[Stored items from a collection]
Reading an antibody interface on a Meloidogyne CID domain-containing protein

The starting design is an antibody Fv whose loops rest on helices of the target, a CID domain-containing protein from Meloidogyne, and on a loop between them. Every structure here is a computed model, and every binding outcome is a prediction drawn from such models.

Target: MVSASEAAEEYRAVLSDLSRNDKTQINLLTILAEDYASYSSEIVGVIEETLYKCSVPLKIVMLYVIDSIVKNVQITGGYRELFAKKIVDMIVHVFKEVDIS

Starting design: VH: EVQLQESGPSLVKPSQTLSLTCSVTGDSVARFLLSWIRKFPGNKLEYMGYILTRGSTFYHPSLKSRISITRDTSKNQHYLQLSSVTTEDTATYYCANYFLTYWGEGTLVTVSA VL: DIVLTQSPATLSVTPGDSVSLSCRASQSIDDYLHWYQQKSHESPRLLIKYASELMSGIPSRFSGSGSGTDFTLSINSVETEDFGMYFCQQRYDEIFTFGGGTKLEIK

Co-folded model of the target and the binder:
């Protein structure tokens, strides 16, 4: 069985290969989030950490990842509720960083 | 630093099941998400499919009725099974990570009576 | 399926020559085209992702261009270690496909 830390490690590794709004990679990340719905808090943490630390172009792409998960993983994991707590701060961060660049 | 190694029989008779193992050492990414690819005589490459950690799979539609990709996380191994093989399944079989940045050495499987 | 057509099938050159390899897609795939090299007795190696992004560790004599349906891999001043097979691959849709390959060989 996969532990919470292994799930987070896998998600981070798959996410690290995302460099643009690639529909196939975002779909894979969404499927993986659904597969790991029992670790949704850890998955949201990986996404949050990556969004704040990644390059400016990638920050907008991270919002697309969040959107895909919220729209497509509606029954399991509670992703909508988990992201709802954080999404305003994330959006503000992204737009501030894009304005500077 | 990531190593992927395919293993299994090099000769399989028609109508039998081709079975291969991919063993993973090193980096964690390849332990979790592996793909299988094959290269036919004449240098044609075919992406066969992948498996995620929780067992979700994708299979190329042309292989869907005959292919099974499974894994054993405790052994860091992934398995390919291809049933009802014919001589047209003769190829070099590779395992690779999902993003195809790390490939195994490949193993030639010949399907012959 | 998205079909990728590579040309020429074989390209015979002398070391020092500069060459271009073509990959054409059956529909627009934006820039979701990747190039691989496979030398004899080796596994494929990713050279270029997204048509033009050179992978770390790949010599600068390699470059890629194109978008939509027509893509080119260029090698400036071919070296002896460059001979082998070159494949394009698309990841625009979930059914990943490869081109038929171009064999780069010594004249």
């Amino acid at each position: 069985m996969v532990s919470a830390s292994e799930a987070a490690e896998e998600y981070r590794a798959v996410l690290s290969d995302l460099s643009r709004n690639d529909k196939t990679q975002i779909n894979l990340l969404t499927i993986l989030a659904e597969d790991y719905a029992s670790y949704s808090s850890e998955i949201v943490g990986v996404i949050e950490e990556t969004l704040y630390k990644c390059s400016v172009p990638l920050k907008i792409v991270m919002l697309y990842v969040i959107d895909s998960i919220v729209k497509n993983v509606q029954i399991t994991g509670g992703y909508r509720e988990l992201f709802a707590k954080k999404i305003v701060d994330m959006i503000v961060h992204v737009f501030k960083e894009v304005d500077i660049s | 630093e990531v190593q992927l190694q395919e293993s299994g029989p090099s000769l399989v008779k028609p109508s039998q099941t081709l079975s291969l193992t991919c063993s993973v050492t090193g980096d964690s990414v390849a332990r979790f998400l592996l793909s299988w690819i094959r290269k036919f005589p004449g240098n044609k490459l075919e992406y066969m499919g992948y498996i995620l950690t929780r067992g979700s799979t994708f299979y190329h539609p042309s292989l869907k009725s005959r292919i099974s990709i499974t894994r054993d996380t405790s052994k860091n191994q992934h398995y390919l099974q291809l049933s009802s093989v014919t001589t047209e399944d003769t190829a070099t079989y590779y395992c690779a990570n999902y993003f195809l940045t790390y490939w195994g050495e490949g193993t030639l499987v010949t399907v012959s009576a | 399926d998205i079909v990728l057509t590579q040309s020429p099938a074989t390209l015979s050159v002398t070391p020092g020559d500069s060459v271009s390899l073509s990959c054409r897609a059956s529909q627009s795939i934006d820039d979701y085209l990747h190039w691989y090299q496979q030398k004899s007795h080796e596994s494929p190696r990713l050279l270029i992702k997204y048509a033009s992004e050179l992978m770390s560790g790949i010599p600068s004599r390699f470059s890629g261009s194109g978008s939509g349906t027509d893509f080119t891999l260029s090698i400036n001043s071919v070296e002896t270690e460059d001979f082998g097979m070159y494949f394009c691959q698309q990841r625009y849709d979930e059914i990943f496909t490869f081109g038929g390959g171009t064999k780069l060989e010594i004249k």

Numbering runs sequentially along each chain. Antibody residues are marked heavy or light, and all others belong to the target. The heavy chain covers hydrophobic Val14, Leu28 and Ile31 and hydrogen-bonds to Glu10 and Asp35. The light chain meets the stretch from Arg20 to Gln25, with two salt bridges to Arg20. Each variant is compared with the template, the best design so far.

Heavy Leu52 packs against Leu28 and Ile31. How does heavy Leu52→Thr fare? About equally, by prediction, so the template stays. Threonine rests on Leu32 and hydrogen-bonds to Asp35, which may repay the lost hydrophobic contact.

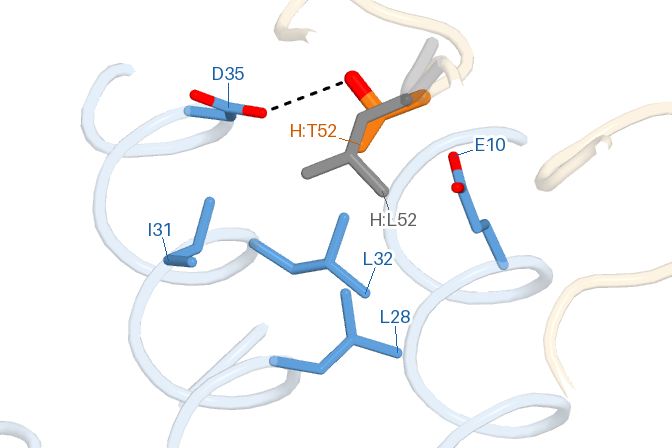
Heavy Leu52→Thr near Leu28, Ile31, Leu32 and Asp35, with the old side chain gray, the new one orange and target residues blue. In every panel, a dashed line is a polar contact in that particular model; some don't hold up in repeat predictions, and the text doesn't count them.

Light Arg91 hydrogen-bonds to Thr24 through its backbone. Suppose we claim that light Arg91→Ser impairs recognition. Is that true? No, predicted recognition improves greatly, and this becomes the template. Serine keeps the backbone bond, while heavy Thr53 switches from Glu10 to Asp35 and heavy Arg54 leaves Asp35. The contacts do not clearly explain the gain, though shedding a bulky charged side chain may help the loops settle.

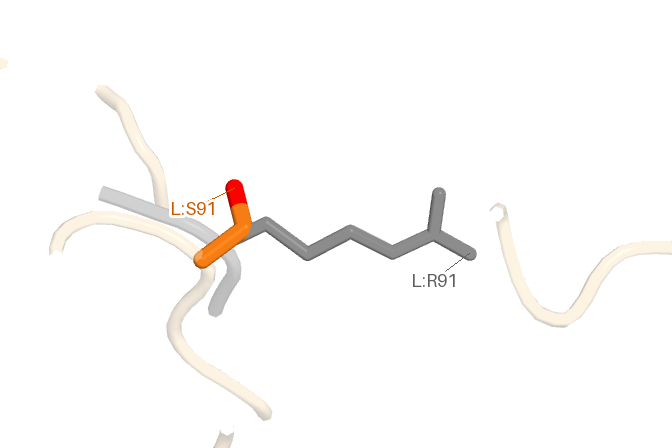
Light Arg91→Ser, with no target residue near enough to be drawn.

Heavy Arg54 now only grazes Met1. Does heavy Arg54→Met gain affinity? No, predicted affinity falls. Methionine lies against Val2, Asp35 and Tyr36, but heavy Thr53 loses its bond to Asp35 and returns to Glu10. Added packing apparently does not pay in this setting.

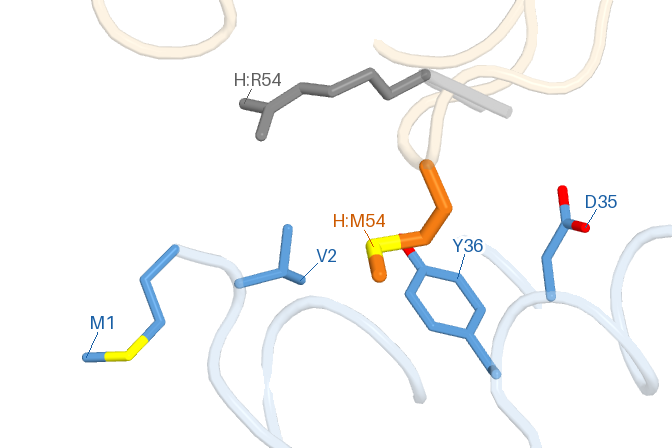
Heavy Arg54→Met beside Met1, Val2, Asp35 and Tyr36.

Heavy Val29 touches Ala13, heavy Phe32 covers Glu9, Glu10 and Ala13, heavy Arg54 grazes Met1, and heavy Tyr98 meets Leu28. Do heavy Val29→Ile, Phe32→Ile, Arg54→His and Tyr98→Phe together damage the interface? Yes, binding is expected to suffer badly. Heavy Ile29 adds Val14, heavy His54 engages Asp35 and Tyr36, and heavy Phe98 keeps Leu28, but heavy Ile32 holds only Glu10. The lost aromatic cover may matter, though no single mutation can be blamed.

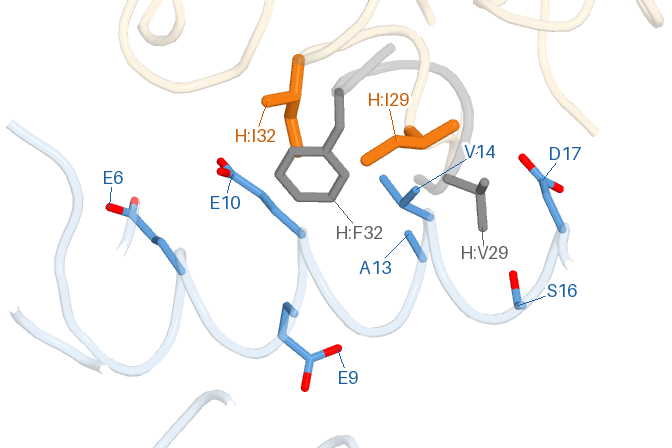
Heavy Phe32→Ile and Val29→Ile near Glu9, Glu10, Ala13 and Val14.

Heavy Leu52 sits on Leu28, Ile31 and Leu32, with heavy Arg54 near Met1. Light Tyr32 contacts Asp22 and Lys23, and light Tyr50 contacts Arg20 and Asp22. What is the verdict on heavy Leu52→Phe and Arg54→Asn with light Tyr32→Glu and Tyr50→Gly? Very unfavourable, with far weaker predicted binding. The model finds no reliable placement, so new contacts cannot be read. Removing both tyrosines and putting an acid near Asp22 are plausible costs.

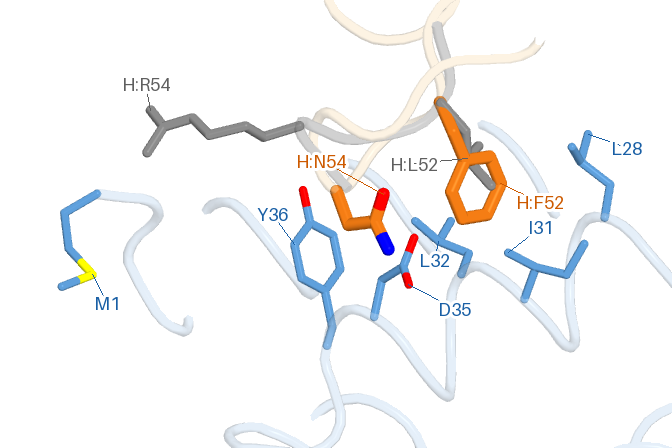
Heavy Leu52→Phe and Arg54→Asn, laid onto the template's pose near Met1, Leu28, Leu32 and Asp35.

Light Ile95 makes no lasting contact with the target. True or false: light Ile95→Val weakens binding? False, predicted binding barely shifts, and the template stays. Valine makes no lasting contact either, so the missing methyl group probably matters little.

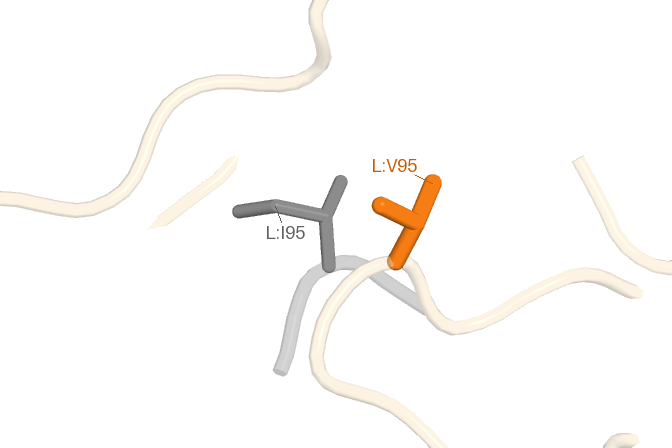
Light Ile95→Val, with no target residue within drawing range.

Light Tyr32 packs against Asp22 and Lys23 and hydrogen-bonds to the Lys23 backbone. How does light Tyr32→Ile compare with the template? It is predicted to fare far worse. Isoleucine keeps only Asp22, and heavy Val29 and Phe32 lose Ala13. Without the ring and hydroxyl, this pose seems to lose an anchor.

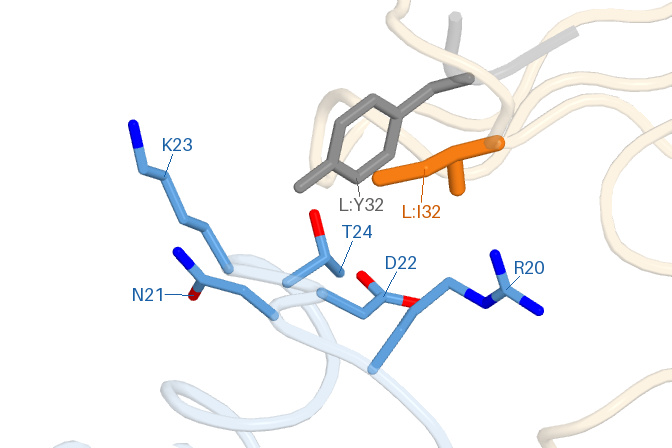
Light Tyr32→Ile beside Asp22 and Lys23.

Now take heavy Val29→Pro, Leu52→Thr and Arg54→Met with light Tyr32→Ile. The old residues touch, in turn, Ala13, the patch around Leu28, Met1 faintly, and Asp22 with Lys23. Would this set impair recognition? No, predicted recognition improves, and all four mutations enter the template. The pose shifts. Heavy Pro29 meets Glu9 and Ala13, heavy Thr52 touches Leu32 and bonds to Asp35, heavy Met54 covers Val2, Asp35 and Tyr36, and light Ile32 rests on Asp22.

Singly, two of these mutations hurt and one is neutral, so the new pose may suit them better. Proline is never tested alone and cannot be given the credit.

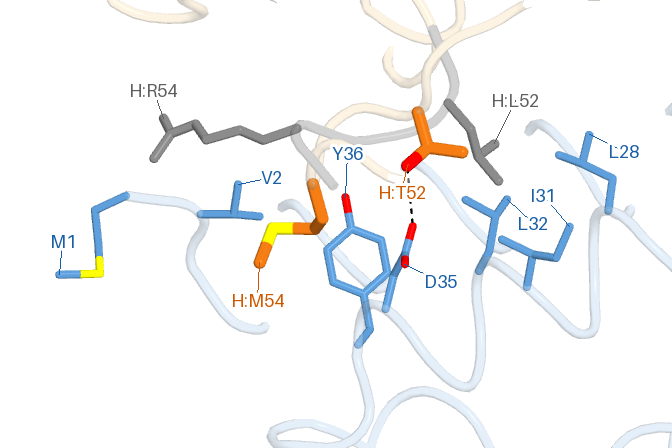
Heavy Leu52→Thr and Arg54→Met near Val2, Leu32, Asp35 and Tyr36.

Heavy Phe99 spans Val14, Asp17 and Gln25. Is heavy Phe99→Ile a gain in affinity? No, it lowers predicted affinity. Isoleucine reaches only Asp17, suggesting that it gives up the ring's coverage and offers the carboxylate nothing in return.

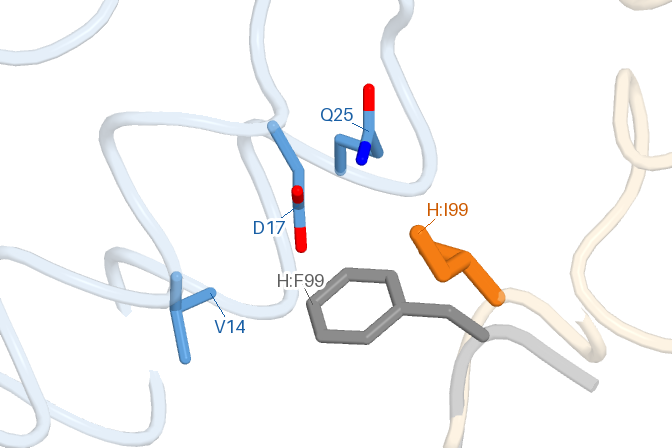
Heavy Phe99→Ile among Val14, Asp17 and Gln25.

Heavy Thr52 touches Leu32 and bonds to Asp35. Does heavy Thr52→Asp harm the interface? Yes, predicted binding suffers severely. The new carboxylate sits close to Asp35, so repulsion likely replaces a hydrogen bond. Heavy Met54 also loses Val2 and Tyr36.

==

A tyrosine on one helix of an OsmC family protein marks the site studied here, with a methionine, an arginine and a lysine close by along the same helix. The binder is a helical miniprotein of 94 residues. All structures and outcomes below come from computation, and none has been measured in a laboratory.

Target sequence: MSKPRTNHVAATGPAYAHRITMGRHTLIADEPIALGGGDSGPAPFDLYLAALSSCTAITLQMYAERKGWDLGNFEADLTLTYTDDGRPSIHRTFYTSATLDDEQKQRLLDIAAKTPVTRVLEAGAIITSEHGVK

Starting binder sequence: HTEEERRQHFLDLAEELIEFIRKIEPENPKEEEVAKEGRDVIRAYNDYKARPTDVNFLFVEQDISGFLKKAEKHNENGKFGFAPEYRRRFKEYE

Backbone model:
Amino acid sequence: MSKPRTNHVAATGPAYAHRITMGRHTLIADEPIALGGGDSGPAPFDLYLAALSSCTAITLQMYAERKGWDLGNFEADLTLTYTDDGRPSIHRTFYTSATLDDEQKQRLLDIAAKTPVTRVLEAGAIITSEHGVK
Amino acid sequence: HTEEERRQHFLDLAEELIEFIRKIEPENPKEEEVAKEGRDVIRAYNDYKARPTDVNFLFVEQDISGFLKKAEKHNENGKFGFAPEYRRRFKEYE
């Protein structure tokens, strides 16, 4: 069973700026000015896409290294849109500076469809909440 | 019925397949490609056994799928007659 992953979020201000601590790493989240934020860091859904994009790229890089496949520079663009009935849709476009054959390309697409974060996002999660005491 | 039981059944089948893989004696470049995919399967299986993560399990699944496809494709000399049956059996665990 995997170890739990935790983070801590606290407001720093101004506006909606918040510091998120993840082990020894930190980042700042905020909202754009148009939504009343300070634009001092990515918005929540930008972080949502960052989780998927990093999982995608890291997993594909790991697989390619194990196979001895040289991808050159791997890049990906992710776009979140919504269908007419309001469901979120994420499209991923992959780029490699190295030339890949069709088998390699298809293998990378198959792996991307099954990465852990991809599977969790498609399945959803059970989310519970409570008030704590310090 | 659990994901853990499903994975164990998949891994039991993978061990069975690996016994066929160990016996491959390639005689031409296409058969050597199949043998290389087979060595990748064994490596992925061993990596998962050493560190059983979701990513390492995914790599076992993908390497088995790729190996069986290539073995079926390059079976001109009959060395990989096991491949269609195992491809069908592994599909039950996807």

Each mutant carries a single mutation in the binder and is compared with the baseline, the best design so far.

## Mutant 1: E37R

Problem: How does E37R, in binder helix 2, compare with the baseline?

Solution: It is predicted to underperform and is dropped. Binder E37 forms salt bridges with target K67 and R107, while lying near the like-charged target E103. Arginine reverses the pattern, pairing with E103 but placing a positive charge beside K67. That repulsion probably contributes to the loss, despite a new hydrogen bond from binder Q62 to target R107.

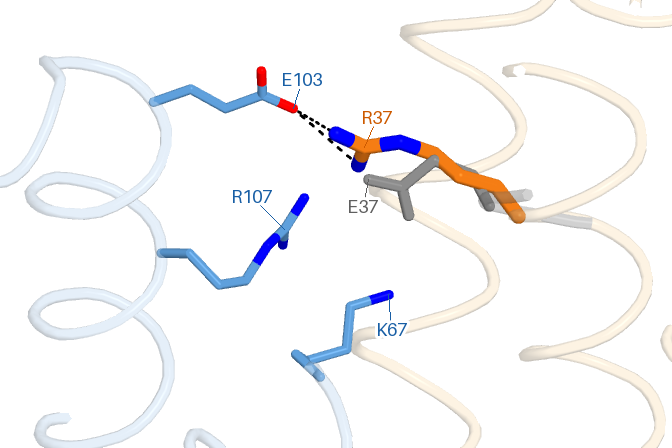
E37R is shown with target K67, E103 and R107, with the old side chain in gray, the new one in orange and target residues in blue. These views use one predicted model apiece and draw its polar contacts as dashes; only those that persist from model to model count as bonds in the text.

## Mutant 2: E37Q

Exercise: Using the records above, say how many lines contain the word "containing". Write the number alone.

Solved exercise: 2